432 F. Supp. 50, 1977 U.S. Dist. LEXIS 16334
CourtDistrict Court, W.D. Virginia
DecidedApril 18, 1977
DocketMisc. 77-00001
StatusPublished
Cited by2 cases

This text of 432 F. Supp. 50 (In Re Investigative Grand Jury Proceedings on April 6, 1977) is published on Counsel Stack Legal Research, covering District Court, W.D. Virginia primary law. Counsel Stack provides free access to over 12 million legal documents including statutes, case law, regulations, and constitutions.

Bluebook
In Re Investigative Grand Jury Proceedings on April 6, 1977, 432 F. Supp. 50, 1977 U.S. Dist. LEXIS 16334 (W.D. Va. 1977).

Opinion

OPINION

WILLIAMS, District Judge.

This case is presently before this court for rulings on motions filed by the Government and the attorneys for a number of witnesses scheduled to appear before the Special Grand Jury for the Western District of Virginia. The Government has moved this court to disqualify two attorneys, Sol Z. Rosen and Joseph M. Whitehead, from representing nine witnesses scheduled to appear before the Grand Jury, which has been investigating possible violations of federal laws relating to interstate prostitution activities and racketeering. 1 The attorneys for the witnesses have filed separate motions to quash the Grand Jury subpoenas and to suppress evidence, wherein they allege that the Government has conducted illegal electronic surveillance of the witnesses’ homes and businesses. In this motion, which is filed pursuant to 18 U.S.C. § 3504, the witnesses demand that the Government affirm or deny the existence of any illegal telephonic interceptions or wiretaps. The court initially denied this motion, which is now before this court on a petition for reconsideration.

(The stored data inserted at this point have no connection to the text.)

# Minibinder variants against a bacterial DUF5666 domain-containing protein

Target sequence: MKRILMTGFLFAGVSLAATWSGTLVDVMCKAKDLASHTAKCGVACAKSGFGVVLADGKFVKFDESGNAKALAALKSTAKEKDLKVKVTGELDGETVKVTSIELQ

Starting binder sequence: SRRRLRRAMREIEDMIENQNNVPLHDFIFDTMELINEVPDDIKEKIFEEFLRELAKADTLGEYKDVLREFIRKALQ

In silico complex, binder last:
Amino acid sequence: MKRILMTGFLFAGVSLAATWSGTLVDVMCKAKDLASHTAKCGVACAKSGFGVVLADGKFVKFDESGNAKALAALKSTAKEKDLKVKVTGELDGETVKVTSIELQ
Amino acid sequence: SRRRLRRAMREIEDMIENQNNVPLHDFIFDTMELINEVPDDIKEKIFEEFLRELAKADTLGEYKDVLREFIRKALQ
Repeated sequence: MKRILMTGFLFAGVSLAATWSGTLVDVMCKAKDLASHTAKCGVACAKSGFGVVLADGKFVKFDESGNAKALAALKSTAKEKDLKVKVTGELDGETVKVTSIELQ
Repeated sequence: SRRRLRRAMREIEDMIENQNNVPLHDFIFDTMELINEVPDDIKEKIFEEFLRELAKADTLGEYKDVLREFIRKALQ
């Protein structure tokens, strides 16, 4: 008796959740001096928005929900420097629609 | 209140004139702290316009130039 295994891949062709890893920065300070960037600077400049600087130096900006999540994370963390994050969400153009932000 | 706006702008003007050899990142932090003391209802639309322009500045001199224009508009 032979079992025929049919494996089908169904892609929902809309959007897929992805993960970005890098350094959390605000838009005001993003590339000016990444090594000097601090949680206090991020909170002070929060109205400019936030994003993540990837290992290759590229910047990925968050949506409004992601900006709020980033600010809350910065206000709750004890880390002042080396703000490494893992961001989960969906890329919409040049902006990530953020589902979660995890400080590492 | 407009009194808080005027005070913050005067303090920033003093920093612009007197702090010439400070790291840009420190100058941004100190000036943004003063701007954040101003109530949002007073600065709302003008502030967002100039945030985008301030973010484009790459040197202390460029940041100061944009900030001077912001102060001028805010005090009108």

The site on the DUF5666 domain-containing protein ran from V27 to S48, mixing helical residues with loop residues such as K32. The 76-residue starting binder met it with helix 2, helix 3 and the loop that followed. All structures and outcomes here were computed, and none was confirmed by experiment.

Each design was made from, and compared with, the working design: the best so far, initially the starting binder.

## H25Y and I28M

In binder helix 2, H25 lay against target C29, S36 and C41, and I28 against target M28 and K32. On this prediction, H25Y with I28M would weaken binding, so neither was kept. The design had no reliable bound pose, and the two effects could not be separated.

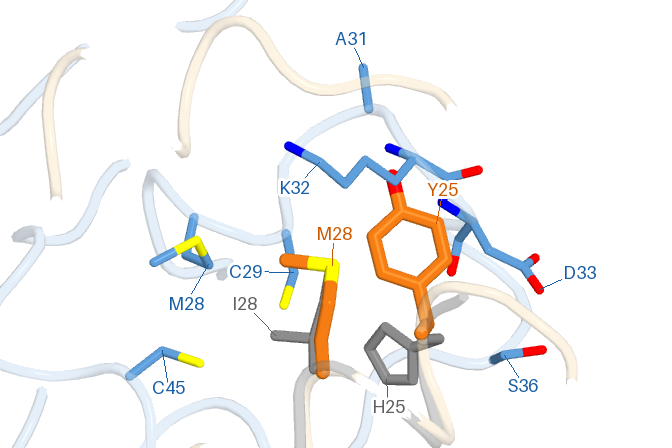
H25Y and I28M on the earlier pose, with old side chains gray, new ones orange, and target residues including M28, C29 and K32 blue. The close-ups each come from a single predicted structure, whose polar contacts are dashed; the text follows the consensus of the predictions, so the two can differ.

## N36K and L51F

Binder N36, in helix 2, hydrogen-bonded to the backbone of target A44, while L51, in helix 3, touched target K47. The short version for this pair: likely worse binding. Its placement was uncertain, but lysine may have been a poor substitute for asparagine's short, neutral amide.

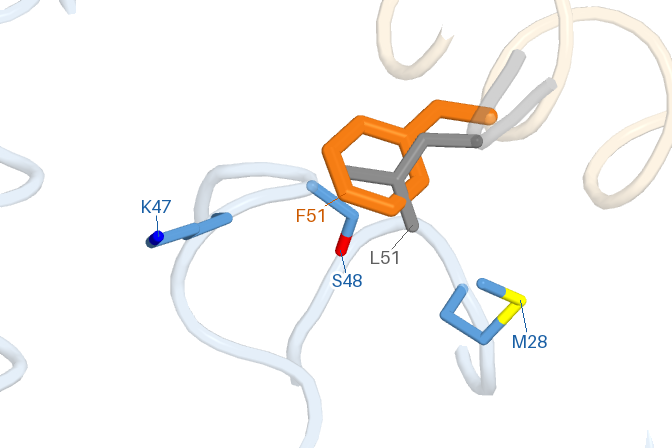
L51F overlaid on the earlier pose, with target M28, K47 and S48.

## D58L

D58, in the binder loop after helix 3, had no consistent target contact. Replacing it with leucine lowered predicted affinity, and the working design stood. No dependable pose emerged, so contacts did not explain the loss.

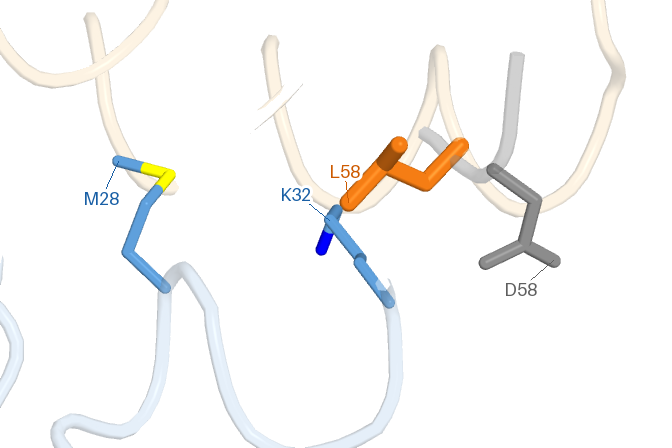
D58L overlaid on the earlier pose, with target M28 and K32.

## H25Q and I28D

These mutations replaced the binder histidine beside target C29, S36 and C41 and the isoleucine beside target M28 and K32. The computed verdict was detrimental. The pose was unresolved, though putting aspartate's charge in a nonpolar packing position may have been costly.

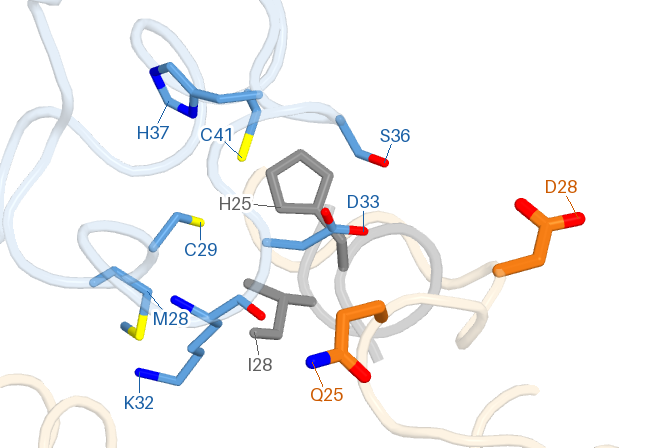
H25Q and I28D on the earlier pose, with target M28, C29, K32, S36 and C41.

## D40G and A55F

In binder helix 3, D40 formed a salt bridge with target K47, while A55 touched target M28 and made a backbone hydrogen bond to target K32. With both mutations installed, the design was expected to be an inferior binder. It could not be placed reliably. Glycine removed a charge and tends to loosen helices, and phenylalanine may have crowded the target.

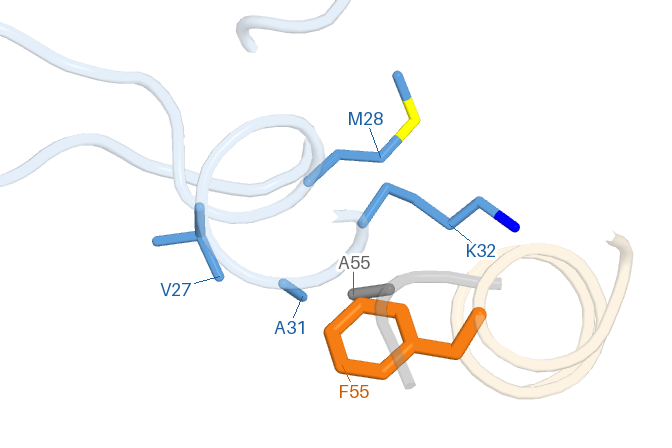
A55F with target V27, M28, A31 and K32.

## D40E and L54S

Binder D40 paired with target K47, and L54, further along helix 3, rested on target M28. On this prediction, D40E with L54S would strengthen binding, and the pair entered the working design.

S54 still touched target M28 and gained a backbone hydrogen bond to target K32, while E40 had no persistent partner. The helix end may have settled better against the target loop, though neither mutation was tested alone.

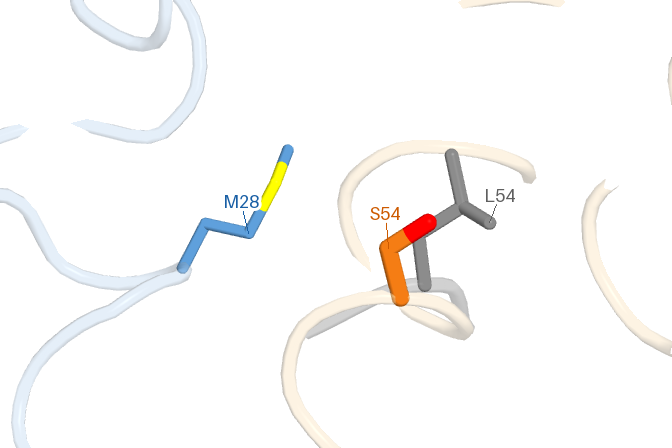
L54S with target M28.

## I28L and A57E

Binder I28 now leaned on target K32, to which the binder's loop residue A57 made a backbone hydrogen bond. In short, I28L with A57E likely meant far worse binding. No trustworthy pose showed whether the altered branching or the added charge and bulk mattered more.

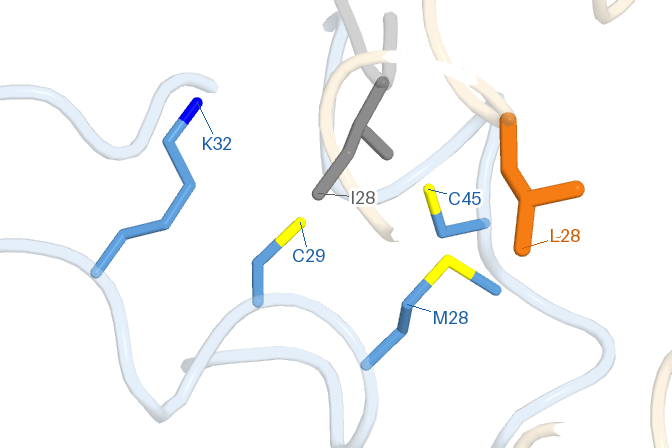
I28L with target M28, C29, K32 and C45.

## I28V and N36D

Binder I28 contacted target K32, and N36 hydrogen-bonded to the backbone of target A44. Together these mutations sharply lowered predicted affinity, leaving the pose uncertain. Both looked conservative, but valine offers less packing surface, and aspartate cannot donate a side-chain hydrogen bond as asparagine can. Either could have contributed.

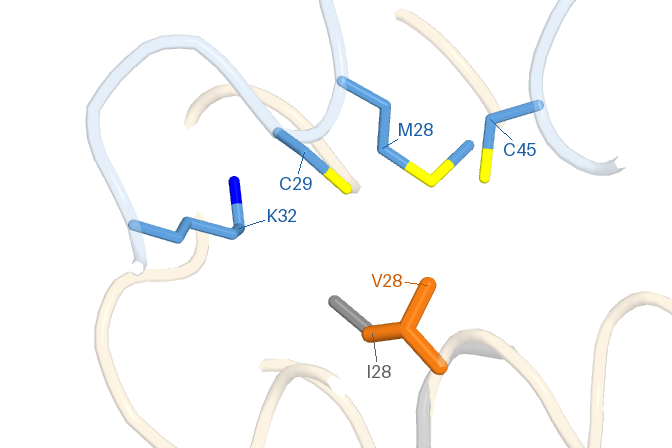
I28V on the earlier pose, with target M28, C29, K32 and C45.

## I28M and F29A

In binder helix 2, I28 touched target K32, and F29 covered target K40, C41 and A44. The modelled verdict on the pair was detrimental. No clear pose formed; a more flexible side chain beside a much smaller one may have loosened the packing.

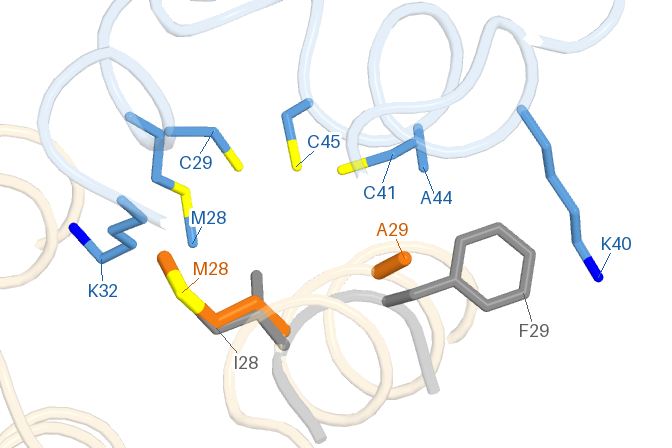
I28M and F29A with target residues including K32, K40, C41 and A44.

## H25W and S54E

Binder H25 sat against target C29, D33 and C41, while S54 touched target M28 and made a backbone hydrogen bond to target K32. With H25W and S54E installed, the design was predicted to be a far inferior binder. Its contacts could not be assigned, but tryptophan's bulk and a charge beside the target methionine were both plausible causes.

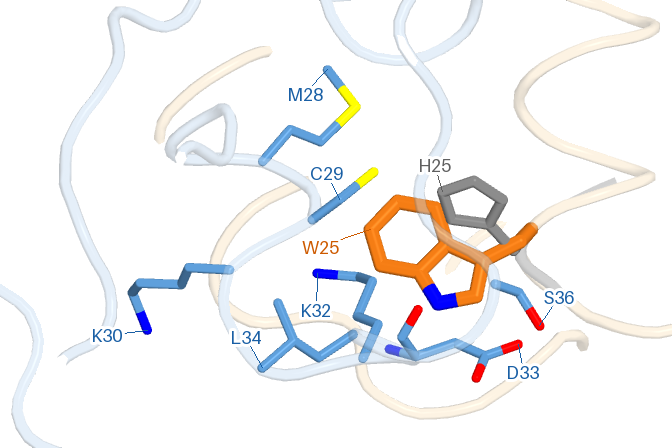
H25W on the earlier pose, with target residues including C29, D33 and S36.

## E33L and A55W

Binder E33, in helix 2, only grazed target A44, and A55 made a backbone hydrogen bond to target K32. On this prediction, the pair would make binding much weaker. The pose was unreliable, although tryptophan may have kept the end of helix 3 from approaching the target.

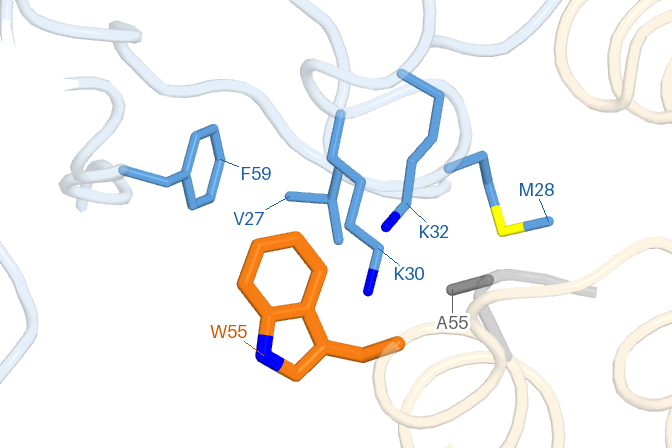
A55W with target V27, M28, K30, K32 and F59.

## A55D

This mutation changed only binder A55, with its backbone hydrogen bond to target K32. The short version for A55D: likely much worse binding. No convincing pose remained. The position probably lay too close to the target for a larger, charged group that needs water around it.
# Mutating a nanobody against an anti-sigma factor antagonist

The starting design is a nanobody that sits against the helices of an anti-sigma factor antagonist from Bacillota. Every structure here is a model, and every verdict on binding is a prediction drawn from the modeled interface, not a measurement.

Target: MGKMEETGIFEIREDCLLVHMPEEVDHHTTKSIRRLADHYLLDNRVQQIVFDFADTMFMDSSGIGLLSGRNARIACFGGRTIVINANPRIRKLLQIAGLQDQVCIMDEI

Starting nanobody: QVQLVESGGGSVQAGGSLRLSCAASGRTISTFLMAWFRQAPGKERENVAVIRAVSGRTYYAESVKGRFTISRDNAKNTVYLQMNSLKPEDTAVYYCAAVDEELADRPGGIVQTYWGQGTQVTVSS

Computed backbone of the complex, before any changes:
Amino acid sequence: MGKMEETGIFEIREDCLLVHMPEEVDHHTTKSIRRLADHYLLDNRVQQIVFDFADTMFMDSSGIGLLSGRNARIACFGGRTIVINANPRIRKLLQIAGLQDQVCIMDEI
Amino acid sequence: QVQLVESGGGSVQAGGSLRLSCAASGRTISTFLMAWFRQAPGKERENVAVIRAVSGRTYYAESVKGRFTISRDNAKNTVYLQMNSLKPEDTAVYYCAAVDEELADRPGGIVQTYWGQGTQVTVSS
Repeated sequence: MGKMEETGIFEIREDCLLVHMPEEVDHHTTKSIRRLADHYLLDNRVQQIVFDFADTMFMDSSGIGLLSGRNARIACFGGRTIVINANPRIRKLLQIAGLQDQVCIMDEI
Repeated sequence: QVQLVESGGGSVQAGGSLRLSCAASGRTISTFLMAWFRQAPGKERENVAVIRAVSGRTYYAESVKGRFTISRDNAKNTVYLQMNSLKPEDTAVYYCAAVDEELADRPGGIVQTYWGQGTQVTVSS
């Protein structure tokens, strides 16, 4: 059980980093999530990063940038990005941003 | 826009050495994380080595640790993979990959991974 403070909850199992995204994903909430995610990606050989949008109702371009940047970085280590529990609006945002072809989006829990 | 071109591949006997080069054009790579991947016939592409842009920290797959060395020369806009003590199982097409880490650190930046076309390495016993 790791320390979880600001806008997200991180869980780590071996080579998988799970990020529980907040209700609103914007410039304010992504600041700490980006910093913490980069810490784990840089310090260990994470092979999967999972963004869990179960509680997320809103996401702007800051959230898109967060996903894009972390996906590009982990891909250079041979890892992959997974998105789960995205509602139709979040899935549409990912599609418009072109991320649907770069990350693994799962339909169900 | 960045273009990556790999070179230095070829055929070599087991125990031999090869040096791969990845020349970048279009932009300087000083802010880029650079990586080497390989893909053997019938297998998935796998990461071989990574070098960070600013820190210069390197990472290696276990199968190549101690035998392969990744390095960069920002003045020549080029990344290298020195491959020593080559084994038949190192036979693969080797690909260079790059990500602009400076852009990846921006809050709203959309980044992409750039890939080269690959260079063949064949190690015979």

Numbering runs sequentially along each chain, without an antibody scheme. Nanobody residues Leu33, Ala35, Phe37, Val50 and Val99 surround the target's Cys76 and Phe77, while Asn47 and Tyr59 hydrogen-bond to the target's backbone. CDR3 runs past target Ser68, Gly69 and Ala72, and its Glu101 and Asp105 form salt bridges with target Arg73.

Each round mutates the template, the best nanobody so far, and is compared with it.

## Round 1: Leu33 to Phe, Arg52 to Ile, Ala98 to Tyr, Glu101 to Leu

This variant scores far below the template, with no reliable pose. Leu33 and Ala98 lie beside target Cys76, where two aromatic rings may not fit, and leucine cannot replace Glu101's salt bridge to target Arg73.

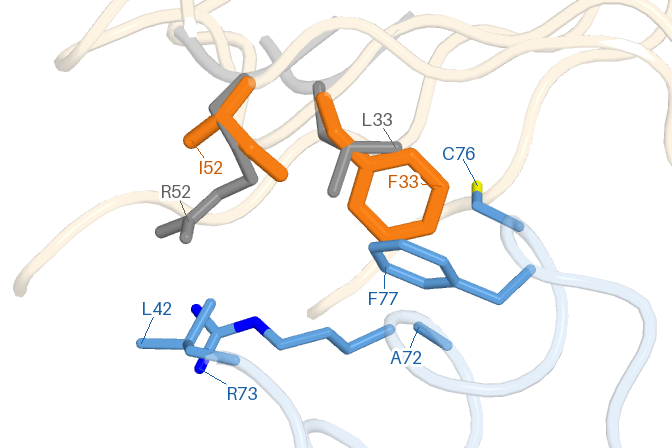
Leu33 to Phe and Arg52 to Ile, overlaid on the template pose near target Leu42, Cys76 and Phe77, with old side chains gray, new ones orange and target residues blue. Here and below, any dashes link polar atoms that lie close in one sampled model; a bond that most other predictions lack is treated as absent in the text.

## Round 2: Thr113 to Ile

On February 15, 1977, the investigatory Grand Jury was duly convened in the City of Lynchburg, Virginia. At that time, Messrs. Whitehead and Rosen filed motions to quash the subpoenas and to suppress evidence on behalf of several witnesses scheduled to appear and give testimony. After the court denied these motions, the witnesses appeared before the Grand Jury but refused to answer questions, asserting their Fifth Amendment right not to give evidence which might be used against them. During these proceedings, the United States Attorney advised one of the attorneys, Mr. Whitehead, that he was a potential target of the Grand Jury investigation and that his clients were potential witnesses against him. On March 30, 1977, Mr. Whitehead was advised of this situation in open court and was asked to withdraw as *52 counsel of record, which request Whitehead refused.

When the Grand Jury reconvened on April 6, 1977, the United States Attorney filed motions to disqualify Whitehead and Rosen on grounds of conflict of interest. The Government argues that once Whitehead was advised that he was a potential target of the investigation, he had an ethical obligation to withdraw as counsel for the other witnesses, on the grounds that he would otherwise be in a position to suppress possible testimony against him and impede the Grand Jury’s investigation. The Government also seeks to disqualify both Whitehead and Rosen because they represent multiple clients with potentially conflicting interests. It might be in the interest of one witness, the Government suggests, to cooperate with the Grand Jury and receive immunity in exchange for testimony against another witness. With one attorney representing all witnesses, however, the U.S. Attorney states that it could not convince counsel to elicit the cooperation of one witness when to do so might implicate the attorney’s other clients in illegal activity. As a result, the Government argues, witnesses in this proceeding have made unwarranted assertions of the Fifth Amendment privilege against self-incrimination in order to protect other persons involved in the investigation.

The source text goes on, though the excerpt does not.